◆ Prompt ◆
Nothing but the lines from the one containing "## Candidate 1" through the one containing "How does the", both included, should be given again, each exactly as written below.

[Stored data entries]
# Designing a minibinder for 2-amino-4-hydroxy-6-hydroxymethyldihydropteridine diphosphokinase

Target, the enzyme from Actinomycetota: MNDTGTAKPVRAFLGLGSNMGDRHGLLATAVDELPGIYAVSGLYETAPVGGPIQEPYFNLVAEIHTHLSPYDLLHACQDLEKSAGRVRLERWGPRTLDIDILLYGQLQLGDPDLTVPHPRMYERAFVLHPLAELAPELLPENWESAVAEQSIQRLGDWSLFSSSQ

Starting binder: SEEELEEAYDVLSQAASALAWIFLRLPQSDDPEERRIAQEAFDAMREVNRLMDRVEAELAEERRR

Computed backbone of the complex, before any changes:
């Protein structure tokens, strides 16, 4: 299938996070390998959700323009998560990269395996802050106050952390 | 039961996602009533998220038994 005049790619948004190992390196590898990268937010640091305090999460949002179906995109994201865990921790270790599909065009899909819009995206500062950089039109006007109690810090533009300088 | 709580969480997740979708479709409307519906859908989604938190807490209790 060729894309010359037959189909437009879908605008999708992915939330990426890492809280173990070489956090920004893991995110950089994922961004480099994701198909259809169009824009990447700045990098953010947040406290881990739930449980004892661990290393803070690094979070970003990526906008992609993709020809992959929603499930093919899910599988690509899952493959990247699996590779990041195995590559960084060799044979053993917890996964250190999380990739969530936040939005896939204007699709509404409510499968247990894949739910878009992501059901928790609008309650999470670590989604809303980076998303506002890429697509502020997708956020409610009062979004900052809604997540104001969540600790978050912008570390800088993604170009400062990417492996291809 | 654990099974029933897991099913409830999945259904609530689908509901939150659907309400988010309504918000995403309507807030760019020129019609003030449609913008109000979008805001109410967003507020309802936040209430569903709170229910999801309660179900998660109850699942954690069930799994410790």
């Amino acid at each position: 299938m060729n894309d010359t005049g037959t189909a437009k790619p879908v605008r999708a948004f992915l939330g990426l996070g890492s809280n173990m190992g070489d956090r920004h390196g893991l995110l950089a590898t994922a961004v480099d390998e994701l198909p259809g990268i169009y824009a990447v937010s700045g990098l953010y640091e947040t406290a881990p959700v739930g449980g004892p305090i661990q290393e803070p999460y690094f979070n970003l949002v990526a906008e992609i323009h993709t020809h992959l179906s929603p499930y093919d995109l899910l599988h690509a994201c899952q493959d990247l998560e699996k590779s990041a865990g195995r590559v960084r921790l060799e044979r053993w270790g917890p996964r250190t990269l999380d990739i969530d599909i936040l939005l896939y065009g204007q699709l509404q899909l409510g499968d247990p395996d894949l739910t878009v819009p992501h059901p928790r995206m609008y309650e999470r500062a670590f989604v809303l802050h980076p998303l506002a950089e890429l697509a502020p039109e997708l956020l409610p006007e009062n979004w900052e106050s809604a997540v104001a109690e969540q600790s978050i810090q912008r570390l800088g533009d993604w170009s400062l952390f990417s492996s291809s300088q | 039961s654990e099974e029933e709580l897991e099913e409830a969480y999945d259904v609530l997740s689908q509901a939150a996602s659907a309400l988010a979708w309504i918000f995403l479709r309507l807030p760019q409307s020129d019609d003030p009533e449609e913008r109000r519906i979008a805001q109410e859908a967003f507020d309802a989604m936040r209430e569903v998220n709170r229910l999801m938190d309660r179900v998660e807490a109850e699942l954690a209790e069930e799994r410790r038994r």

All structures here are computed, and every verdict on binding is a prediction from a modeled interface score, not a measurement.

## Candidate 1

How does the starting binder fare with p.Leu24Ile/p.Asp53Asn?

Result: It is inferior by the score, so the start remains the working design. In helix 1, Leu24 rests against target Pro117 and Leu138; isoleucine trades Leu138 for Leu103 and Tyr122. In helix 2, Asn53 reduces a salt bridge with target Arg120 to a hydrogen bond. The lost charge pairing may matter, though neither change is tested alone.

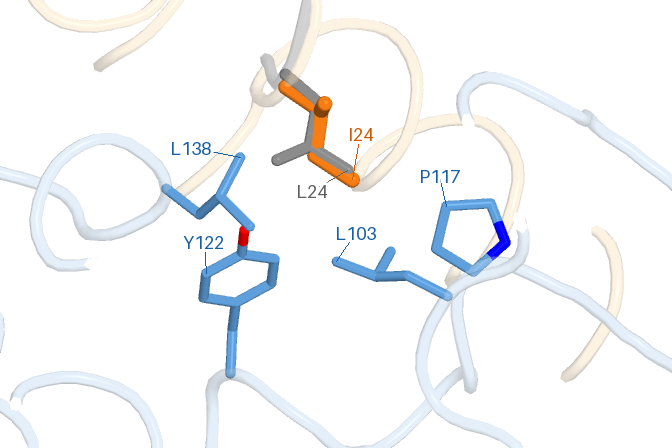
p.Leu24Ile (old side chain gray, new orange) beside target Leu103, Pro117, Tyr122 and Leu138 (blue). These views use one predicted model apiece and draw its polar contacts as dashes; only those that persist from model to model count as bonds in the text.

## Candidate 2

◆ Written reply ◆
## Candidate 1

How does the starting binder fare with p.Leu24Ile/p.Asp53Asn?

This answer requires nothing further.